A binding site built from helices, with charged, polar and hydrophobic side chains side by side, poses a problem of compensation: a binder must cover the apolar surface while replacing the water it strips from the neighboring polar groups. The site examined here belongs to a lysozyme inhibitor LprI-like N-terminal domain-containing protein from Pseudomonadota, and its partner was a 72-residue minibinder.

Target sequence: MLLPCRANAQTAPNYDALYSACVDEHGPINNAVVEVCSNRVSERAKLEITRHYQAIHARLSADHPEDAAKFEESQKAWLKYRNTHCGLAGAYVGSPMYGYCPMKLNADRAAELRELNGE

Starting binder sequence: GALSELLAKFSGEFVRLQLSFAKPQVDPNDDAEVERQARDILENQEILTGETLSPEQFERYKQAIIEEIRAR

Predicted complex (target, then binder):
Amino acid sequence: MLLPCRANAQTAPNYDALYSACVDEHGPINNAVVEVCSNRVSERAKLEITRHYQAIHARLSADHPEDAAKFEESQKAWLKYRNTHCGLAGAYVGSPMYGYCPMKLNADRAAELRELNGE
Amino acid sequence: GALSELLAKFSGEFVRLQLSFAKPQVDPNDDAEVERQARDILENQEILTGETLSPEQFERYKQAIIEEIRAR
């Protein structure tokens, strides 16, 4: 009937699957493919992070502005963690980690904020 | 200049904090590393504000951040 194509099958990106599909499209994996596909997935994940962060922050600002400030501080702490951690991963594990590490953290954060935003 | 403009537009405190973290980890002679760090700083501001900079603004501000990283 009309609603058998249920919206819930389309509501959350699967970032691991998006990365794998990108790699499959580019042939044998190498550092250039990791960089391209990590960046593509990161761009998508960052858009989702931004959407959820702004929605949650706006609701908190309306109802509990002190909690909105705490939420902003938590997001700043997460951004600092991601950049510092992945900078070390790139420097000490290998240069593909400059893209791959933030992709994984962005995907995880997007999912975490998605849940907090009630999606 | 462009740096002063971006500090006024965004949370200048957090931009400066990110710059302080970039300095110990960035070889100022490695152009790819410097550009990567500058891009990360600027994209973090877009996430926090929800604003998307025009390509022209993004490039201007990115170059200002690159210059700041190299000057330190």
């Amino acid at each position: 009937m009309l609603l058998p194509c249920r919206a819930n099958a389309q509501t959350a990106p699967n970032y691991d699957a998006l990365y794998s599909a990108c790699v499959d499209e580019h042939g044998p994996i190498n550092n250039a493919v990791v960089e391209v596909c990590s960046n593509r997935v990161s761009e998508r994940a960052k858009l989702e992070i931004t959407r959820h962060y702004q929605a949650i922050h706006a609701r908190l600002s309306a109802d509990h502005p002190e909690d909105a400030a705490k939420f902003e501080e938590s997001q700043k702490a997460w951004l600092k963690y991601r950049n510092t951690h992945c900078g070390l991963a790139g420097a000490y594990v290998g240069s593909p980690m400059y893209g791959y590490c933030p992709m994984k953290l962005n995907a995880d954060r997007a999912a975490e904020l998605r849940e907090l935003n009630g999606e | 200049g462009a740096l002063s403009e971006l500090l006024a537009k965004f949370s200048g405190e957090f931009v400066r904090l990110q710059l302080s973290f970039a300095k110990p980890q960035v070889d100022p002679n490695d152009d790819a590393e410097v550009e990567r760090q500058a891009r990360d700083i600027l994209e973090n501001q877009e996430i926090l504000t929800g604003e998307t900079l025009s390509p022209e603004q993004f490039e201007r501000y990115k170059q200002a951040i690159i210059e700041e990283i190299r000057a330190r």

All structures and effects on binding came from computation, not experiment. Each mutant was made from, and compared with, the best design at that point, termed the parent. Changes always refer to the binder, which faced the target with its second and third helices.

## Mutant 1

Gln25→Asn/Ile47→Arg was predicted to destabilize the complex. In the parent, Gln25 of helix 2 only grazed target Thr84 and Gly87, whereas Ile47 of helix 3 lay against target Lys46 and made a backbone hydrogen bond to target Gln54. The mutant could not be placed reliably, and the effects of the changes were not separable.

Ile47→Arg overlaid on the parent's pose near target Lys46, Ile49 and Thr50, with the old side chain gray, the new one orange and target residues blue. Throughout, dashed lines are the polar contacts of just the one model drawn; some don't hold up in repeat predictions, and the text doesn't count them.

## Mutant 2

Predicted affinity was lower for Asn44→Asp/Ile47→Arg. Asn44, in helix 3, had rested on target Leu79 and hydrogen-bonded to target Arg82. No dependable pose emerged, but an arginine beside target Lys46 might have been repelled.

◆ **ABOUT THIS EXERCISE**: Given the data above, transcribe exactly the lines from the one containing "## Mutant 1" down to the one containing "Gln25→Asn/Ile47→Arg was predicted", and no others.

◆ **PROBLEM SOLUTION**:
## Mutant 1

Gln25→Asn/Ile47→Arg was predicted to destabilize the complex. In the parent, Gln25 of helix 2 only grazed target Thr84 and Gly87, whereas Ile47 of helix 3 lay against target Lys46 and made a backbone hydrogen bond to target Gln54. The mutant could not be placed reliably, and the effects of the changes were not separable.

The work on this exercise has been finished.